As soon as Ewan and I hit the cold air on the sidewalk outside his mom’s apartment, Ewan took a swig off his inhaler and started to run. I followed, my backpack bouncing against my body. By the time we got to the corner market where kids from Selden buy Pop Rocks, soda, and gum, my chest was burning from breathing in cold air, and my hair was sticking to my face. I felt better.

“Do you really think he’s coming back?” I said as we stood catching our breath.

“They always do,” Ewan wheezed. “What happened to you, I think it’s something called slipping. You talked about the river. Well, I think you’re slipping into the river of the dead. While you’re in there, the ghost is harnessing your living energy. It’s your body’s energy—combined with his very strong desire for something—that gives you the power to tunnel through the river. That’s why he looks better. He’s breathing through your body. And it’s why he needs to be touching you to take you back out. I think when you look at him in the mirror, when your eyes are touching, that gives you the energy you need to go in.”

“That’s cool,” I said.

“Slipping is very cool, but it is also extremely dangerous.”

“Dangerous how? Grandpa’s already dead.”

“It’s dangerous for you. Once you’ve made a strong connection to a ghost, it’s like driving in a car with no brakes. You can push the accelerator, but you can’t stop—he’ll just keep sucking and sucking until there is nothing left. Or at least, I think that’s what happens. There aren’t very many people who have slipped who remain alive long enough to report on it.”

“Remain alive?” I repeated. “As opposed to what?”

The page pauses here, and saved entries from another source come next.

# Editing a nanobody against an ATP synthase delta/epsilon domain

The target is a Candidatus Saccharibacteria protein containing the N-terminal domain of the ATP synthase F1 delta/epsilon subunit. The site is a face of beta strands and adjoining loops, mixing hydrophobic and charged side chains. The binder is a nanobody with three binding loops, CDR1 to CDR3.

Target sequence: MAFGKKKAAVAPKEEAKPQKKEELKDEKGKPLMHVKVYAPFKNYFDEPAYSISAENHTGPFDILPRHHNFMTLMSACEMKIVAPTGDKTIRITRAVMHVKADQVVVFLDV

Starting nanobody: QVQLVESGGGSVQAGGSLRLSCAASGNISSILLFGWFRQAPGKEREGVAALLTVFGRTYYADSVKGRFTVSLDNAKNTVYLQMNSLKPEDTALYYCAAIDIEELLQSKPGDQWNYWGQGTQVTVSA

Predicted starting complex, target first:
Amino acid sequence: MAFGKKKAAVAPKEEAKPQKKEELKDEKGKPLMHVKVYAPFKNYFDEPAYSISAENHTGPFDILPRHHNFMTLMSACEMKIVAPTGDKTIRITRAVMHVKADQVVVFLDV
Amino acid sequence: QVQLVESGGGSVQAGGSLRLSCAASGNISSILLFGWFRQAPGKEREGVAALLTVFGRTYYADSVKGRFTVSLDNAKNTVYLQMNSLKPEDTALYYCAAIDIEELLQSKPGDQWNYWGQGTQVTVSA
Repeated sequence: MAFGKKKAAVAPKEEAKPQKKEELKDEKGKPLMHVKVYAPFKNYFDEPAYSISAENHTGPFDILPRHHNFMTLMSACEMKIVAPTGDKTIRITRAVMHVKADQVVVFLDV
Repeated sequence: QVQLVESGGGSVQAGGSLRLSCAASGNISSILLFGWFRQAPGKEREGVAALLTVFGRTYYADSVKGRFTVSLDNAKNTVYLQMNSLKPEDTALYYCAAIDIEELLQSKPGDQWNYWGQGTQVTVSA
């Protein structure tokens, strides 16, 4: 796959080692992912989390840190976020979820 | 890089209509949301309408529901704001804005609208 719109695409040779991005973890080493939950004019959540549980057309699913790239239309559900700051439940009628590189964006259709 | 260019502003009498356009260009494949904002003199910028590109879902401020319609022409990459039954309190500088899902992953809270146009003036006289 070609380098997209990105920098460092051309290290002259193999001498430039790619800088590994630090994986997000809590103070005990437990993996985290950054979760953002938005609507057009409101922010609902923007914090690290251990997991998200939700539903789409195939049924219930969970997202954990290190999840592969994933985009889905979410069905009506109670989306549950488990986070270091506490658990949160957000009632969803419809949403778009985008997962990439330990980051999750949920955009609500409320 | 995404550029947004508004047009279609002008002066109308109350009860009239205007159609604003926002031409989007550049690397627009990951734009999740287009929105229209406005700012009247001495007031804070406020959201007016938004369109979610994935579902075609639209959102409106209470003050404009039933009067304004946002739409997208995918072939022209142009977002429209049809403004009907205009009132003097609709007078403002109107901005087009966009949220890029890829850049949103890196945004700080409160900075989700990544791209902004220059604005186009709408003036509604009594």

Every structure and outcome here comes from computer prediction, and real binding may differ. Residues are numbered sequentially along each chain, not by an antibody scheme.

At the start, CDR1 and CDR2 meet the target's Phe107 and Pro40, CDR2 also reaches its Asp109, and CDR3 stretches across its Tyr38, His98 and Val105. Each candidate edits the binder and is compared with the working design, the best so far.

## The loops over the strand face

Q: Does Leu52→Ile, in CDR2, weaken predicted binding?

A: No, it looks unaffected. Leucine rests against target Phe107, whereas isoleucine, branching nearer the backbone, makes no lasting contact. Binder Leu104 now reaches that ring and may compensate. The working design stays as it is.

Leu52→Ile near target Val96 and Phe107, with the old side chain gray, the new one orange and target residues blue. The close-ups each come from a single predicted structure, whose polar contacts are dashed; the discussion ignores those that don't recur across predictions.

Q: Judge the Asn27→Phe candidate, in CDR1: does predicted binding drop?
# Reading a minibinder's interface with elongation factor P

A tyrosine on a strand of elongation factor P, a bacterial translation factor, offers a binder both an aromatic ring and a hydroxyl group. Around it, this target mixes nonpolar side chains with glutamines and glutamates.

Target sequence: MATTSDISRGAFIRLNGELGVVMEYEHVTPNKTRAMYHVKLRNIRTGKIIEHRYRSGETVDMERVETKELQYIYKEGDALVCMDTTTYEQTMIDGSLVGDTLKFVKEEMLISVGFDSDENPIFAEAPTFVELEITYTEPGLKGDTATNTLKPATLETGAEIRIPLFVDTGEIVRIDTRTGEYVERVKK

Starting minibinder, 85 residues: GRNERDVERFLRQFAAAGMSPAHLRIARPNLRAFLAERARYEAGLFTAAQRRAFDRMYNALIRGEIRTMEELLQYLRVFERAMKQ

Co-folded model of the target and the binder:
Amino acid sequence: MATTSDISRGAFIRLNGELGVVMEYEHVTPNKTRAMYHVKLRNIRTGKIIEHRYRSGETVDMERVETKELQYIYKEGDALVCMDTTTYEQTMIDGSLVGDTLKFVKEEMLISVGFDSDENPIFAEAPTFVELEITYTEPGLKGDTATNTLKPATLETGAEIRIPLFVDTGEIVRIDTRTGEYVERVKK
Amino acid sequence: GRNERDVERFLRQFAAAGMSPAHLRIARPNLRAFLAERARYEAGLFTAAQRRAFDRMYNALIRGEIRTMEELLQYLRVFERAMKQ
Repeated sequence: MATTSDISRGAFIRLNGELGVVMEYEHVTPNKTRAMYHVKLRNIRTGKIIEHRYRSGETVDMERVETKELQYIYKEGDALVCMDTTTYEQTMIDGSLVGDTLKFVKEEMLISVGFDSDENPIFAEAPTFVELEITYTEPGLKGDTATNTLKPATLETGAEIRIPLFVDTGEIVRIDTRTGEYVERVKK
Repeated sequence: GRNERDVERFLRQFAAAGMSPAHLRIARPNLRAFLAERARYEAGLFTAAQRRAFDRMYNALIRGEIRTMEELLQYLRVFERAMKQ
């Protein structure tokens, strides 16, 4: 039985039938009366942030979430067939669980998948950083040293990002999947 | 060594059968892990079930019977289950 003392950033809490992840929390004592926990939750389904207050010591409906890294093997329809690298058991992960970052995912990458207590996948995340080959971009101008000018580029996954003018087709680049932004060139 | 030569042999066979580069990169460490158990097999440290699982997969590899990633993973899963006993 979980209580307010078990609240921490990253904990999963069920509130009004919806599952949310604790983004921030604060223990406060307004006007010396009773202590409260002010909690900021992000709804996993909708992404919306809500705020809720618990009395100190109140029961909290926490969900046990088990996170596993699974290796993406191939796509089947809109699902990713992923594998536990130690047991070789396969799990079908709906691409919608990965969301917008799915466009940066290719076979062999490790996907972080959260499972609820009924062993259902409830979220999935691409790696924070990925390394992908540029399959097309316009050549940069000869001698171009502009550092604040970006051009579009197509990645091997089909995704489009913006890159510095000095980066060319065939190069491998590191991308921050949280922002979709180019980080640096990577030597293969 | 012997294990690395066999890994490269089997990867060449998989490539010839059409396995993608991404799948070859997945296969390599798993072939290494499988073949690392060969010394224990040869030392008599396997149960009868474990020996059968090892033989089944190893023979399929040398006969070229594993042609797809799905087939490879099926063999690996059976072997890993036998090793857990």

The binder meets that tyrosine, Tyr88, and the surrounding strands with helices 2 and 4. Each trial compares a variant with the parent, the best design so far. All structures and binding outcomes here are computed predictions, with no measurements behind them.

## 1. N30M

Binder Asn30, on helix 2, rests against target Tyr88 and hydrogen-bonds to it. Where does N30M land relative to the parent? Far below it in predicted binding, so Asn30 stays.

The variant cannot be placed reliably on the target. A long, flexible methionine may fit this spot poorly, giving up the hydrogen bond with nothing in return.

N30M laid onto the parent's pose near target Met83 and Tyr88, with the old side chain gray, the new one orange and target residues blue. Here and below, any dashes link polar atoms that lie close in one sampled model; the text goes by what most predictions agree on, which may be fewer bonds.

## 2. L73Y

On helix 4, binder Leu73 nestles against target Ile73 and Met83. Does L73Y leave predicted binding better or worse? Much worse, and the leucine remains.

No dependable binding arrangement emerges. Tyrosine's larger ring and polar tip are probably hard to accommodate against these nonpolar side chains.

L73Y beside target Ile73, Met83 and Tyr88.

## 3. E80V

Ewan grabbed my elbow. “Don’t worry about that now. I’ll call my babysitter and tell her to meet me at home later, so I can spend some time in the library. I’ll try to find out more, but in the meantime, you have to remember this. You cannot look in mirrors, or at any kind of surface that might have a reflection. That’s all it could take, any reflective surface—” He stopped.

“And what?”

“You could slip again. And this time, you might not be able to come back.”